Exercise requirements » Copy out, exactly, the first line of the entries below and every line after it through the one containing "This is the".

[[ Record set, beginning ]]

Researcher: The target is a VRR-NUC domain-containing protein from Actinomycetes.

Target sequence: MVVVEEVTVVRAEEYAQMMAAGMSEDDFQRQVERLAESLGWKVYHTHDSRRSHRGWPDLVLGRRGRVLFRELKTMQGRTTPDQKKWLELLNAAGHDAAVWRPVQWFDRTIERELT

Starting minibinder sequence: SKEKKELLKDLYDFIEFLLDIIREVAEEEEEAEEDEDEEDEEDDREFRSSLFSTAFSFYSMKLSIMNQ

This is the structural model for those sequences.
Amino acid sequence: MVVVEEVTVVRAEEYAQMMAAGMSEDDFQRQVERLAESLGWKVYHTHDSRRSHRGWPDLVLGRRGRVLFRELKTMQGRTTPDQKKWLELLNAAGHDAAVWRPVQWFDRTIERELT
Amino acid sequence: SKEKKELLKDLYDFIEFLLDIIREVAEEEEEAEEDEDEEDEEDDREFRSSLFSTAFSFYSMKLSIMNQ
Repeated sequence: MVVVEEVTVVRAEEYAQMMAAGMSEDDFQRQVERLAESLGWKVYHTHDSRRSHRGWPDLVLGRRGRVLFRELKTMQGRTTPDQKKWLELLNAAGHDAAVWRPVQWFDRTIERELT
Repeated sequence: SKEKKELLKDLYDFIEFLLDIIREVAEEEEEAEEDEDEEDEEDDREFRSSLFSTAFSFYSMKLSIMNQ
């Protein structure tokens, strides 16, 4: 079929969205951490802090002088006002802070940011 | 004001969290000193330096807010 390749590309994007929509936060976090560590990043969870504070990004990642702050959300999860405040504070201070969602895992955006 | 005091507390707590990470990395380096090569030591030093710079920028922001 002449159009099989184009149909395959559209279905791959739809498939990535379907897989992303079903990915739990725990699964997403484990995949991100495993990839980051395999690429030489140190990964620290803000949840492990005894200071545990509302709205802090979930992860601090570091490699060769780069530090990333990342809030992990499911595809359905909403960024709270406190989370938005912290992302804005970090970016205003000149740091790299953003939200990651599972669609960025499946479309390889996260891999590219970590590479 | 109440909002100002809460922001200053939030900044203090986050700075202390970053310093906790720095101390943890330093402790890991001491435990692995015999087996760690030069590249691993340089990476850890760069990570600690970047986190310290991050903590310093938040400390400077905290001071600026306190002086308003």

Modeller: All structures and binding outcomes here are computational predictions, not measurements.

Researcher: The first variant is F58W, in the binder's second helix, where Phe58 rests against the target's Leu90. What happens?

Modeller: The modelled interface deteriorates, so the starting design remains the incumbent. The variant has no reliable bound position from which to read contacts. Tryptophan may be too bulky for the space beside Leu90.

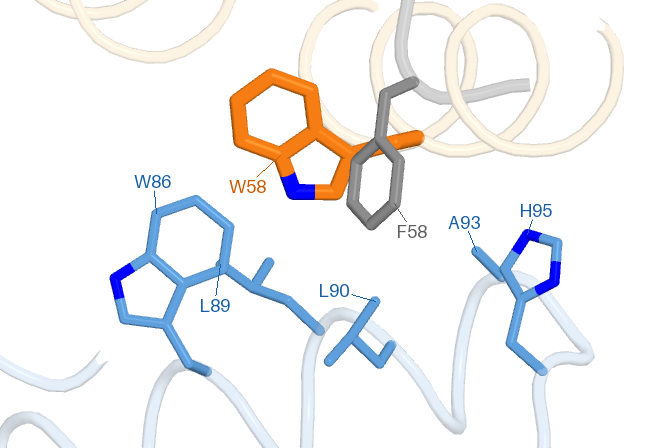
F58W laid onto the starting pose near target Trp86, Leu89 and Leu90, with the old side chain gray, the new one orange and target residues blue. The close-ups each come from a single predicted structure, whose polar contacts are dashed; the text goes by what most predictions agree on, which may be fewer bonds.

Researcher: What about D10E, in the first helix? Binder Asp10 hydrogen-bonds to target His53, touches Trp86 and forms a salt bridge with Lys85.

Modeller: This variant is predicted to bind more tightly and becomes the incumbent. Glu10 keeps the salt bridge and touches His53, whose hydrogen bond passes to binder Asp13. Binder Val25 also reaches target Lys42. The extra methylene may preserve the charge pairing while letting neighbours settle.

[[ Record set, end ]]

Output for this task »
Researcher: The target is a VRR-NUC domain-containing protein from Actinomycetes.

Target sequence: MVVVEEVTVVRAEEYAQMMAAGMSEDDFQRQVERLAESLGWKVYHTHDSRRSHRGWPDLVLGRRGRVLFRELKTMQGRTTPDQKKWLELLNAAGHDAAVWRPVQWFDRTIERELT

Starting minibinder sequence: SKEKKELLKDLYDFIEFLLDIIREVAEEEEEAEEDEDEEDEEDDREFRSSLFSTAFSFYSMKLSIMNQ

This is the structural model for those sequences.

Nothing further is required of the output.